Die Kosten des Berufungsverfahrens trägt die Klägerin.
Das Urteil ist vorläufig vollstreckbar.
G r ü n d e
1
Die zulässige Berufung der Klägerin hat in der Sache keinen Erfolg. Das Landgericht
hat die Klage zu Recht abgewiesen.
2
I.
3
Die Klägerin ist Transportversicherer einer Firma B.. Der Transportversicherungsvertrag
war ursprünglich mit der H. Versicherungsbank VVaG (L.) abgeschlossen worden; das
Versicherungsverhältnis ist aber in der Folgezeit wirksam auf die Klägerin als
Rechtsnachfolgerin übertragen worden.
4
Mit der vorliegenden Klage begehrt die Klägerin Ersatz von Versicherungsleistungen,
die die Rechtsvorgängerin der Klägerin am 02.05.2000 erbracht hat (§ 67 VVG).

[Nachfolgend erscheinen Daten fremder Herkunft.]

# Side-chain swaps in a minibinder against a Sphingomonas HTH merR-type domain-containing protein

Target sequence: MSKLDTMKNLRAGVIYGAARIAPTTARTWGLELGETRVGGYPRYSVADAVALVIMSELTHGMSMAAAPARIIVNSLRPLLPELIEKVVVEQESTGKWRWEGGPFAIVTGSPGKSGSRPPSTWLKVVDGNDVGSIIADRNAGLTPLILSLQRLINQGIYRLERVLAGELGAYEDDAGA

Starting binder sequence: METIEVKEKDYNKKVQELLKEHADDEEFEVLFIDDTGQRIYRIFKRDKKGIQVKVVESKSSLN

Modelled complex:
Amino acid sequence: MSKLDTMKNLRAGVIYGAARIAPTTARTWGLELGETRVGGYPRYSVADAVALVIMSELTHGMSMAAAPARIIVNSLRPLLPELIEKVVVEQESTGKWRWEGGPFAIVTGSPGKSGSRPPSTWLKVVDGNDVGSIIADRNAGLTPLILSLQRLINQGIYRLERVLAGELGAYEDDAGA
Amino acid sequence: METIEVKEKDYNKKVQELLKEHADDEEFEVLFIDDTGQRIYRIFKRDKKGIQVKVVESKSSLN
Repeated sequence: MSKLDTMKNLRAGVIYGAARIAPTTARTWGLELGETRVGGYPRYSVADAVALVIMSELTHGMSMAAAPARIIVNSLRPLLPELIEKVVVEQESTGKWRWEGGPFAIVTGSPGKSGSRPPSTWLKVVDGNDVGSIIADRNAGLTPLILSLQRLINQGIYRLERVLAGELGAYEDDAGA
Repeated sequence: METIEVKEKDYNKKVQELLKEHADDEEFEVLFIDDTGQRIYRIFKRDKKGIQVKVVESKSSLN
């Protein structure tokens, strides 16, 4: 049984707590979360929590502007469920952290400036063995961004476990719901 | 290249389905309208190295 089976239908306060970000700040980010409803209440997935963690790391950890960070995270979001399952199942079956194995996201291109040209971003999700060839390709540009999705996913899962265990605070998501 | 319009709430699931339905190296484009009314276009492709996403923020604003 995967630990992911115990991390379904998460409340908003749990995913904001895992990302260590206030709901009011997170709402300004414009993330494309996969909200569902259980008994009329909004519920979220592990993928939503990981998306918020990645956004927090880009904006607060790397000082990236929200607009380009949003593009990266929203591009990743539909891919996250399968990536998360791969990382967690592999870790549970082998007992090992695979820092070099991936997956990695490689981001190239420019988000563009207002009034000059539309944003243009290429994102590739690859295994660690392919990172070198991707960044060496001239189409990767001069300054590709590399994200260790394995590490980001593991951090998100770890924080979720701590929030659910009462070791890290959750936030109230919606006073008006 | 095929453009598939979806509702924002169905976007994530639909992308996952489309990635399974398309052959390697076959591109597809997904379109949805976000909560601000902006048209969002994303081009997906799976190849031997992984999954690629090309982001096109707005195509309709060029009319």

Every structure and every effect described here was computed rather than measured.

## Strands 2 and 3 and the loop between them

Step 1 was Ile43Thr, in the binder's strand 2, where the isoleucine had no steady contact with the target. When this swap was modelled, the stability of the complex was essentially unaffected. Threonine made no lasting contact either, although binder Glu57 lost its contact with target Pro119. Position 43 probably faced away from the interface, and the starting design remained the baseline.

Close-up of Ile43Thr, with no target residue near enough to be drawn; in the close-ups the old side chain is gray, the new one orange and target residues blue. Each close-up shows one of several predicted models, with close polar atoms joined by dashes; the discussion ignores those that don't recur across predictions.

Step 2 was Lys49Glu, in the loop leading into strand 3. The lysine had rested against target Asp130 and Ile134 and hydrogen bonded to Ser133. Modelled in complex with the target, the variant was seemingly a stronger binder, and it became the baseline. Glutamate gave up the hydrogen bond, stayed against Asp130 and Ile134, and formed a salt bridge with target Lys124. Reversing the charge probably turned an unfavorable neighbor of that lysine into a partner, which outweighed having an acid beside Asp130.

Grundlage ist im Wesentlichen folgender Sachverhalt:
5
Der Geschäftsführer der Firma B. war mit diversen technischen Geräten von
Frankfurt/Main nach Israel und am 18. November 1999 mit der Beklagten von Tel Aviv
zurück nach Frankfurt geflogen. Bei diesem Rücktransport übergab er der Beklagten
drei von außen identische Kisten als gewöhnliches Reisegepäck, ohne auf den Inhalt
der Kisten hinzuweisen. Rückschlüsse auf den Inhalt der Kisten waren von außen nicht
möglich.
6
Nach der Ankunft in Frankfurt wurde festgestellt, dass zwar zwei Kisten mit einem
7
Gesamtwert von 17.170,95 DM angekommen waren; eine Kiste des
Versicherungsnehmers war jedoch nicht auffindbar, was umgehend dem Gepäckdienst
mitgeteilt wurde. Die von der Beklagten noch am Abend des selben Tages eingeleitete
(weltweite) Suche nach dem Gepäckstück (sog. Tracing-Verfahren) blieb im Ergebnis
erfolglos. Auch eine seit dem 09.12.1999 erfolgte erweiterte Suche aufgrund einer durch
den Geschäftsführer der Fa. B. übermittelten Inhaltsliste des vermissten Gepäckstückes
blieb ohne Erfolg. Auch Spuren des Gepäckstückes, wie etwa abgerissene
Identifikationslabel, sind nicht aufgefunden worden.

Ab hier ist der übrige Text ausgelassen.